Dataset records
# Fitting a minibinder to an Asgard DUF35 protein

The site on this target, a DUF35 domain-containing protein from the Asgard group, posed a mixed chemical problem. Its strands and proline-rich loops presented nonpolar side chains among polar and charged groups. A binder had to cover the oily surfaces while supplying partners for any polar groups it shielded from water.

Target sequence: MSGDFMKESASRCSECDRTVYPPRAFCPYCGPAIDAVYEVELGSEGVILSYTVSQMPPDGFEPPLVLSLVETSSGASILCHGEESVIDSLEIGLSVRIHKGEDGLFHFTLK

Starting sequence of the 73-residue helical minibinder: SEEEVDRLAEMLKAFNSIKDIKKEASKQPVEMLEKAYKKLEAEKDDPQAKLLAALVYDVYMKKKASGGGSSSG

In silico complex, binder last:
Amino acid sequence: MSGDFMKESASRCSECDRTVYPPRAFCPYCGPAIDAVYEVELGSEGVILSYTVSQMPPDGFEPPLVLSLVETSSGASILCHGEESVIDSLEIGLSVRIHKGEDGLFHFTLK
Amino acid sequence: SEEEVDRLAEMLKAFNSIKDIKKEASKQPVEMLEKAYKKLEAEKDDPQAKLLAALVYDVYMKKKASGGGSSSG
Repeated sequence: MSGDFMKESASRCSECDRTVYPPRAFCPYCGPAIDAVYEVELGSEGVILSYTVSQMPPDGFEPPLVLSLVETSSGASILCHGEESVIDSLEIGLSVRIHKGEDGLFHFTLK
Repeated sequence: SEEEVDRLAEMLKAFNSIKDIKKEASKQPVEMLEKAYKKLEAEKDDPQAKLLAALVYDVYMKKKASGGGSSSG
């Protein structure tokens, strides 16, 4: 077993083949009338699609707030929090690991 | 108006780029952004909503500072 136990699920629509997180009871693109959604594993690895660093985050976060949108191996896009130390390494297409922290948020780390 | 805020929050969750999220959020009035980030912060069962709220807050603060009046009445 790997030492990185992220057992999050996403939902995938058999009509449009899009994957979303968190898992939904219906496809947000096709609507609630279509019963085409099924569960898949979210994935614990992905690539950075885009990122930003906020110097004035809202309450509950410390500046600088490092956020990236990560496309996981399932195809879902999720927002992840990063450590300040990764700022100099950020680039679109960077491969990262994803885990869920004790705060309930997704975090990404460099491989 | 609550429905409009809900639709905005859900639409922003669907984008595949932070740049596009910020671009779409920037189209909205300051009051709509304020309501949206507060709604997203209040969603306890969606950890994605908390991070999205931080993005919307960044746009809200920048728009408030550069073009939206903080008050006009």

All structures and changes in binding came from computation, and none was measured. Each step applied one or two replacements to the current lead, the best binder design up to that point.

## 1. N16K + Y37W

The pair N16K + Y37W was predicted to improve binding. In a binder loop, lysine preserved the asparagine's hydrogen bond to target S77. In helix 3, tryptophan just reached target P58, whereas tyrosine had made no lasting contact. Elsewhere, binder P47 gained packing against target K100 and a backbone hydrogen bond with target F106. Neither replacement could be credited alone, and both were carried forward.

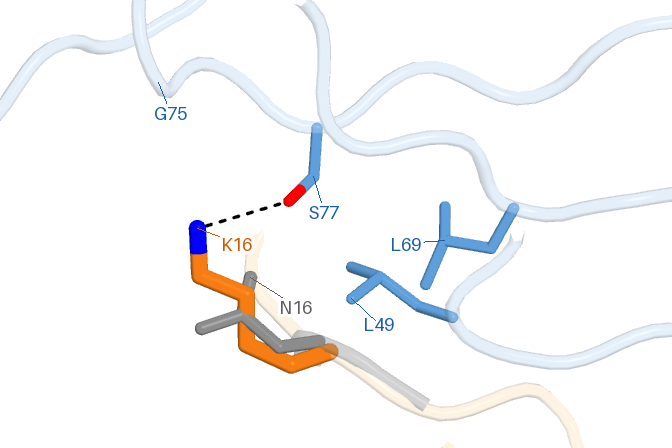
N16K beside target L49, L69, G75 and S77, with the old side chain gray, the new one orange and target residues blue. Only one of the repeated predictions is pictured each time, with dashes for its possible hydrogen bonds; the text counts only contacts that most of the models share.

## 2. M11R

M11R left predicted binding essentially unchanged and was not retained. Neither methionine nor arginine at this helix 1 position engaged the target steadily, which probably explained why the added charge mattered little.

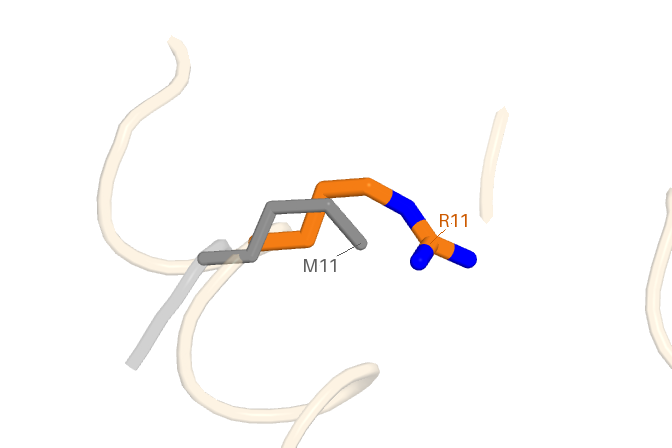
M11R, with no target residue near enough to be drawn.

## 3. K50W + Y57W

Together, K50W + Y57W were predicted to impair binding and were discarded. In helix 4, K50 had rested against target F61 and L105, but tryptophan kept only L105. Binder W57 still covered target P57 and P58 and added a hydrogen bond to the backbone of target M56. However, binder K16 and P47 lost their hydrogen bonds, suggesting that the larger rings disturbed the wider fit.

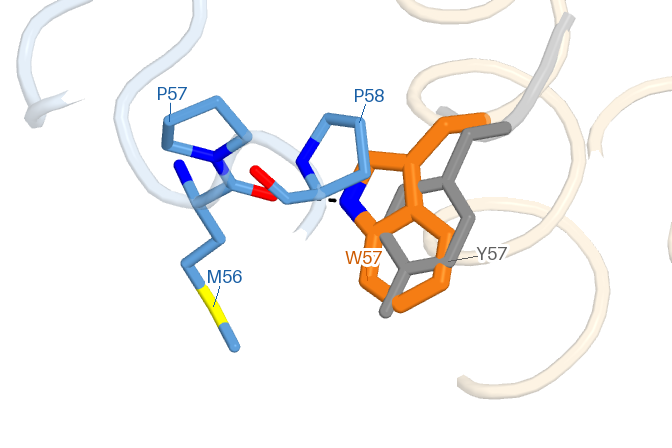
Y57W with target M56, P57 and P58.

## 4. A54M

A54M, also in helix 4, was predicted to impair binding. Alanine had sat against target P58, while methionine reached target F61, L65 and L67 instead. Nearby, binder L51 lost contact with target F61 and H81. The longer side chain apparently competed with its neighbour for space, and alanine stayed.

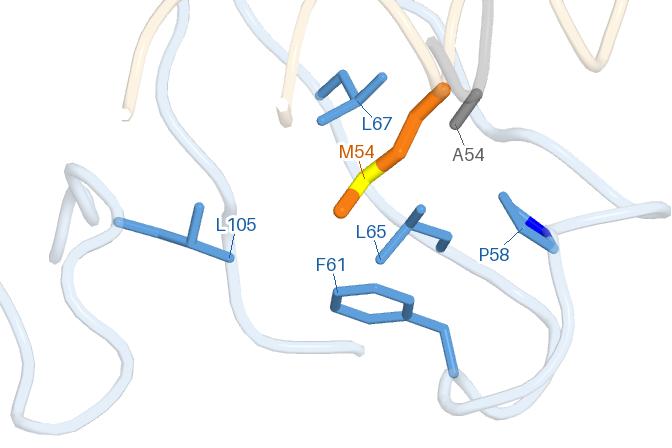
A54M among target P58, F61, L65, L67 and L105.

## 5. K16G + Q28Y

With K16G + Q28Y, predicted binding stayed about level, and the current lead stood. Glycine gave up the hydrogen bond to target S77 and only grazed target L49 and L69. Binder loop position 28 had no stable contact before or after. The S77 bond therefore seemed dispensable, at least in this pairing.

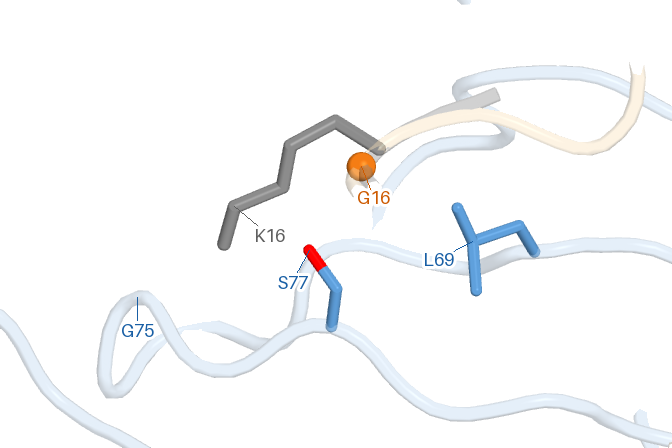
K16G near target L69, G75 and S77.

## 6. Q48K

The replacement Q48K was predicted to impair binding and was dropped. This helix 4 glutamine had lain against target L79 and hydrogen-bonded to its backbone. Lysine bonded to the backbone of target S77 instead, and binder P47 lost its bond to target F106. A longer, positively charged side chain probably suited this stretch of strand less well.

...

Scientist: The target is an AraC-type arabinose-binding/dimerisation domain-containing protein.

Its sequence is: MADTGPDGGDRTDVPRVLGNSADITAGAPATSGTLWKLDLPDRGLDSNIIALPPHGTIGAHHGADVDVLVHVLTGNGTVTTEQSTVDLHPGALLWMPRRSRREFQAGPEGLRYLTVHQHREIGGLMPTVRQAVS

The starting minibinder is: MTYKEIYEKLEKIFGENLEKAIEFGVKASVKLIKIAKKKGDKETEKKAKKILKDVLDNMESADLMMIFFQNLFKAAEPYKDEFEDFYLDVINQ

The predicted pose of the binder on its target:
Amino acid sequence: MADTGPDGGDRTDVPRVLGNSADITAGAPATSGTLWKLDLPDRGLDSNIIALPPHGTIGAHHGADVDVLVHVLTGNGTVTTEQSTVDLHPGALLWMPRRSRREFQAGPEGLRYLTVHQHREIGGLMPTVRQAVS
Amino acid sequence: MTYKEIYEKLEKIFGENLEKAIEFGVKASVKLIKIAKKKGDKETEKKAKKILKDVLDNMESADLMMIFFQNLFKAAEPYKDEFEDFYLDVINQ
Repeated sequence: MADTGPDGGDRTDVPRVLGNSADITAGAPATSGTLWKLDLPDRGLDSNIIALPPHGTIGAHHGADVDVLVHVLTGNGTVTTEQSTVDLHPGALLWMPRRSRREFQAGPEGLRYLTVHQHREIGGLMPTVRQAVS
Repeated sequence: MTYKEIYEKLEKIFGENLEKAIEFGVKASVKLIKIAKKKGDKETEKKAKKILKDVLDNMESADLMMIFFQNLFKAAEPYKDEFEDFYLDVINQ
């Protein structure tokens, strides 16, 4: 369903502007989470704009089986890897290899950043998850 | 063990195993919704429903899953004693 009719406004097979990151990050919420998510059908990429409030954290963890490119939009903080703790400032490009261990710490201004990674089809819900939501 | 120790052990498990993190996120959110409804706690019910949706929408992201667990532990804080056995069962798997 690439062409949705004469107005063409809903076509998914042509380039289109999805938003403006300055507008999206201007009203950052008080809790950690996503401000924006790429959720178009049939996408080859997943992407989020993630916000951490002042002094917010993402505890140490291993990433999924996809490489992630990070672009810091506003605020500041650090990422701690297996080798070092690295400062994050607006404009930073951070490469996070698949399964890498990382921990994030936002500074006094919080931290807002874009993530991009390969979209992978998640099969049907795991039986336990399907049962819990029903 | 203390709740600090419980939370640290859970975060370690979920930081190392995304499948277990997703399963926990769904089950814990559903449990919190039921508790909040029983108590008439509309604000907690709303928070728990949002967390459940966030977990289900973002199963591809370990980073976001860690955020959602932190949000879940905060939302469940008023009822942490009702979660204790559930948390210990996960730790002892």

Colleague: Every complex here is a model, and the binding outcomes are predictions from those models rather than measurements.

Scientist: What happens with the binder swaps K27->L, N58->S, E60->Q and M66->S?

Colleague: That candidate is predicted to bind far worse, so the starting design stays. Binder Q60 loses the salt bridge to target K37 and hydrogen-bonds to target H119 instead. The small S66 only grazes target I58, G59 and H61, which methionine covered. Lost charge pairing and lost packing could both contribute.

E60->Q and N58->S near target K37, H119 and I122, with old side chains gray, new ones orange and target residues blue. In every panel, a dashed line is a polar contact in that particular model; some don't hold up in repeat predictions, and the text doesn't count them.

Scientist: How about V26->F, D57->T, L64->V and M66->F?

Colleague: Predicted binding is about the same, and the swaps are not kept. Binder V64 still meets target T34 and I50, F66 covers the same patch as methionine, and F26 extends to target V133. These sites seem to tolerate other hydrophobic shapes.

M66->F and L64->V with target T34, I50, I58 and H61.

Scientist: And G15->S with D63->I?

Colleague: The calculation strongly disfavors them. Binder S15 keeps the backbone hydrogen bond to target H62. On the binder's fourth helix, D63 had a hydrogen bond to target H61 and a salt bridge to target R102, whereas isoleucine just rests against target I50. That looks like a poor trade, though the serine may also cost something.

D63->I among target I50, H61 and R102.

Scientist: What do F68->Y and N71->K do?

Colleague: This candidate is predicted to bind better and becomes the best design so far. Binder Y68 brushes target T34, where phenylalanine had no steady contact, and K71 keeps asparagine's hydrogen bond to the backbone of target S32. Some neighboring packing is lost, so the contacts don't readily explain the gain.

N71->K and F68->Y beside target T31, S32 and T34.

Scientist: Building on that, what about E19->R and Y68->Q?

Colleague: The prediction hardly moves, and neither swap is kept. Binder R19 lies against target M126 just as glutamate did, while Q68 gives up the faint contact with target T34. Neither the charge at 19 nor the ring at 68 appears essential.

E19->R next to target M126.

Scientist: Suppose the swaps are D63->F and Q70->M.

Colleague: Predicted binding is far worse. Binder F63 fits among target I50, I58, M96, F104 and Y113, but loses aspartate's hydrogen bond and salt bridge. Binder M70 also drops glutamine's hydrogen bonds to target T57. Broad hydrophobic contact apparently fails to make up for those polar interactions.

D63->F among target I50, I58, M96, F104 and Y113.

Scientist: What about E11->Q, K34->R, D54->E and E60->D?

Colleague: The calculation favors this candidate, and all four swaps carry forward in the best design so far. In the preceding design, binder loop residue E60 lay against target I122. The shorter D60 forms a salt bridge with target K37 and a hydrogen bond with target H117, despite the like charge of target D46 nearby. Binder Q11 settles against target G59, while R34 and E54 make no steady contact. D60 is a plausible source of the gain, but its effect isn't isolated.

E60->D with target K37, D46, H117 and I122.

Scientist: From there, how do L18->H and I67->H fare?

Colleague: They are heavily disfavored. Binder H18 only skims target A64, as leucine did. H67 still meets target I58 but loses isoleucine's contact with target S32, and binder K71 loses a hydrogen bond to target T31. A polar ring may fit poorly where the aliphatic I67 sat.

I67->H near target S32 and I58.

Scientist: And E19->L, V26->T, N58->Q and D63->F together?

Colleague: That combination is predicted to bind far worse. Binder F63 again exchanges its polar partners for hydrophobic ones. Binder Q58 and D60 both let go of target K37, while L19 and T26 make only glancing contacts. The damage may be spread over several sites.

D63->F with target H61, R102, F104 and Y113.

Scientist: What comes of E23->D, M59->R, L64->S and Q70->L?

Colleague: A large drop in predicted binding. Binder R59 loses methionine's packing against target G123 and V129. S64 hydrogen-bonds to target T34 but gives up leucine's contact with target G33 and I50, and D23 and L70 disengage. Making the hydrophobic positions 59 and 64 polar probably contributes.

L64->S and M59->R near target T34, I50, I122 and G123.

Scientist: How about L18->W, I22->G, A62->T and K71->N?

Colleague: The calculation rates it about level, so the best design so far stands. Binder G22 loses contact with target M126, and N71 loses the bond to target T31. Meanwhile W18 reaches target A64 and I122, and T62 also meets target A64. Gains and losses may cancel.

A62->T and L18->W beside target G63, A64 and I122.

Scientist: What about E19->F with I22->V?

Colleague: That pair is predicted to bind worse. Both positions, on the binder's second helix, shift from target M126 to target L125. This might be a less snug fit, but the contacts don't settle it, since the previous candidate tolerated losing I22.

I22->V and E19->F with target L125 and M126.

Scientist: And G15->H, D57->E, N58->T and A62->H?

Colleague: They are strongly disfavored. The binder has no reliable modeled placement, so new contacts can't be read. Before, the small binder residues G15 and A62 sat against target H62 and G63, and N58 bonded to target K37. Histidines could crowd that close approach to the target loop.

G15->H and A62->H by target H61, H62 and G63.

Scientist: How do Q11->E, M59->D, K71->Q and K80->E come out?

Aim of the exercise »
Reproduce exactly the lines above from the line with "All structures and" to the line with "## 1. N16K + Y37W", including both, and add nothing.

Problem solution »
All structures and changes in binding came from computation, and none was measured. Each step applied one or two replacements to the current lead, the best binder design up to that point.

## 1. N16K + Y37W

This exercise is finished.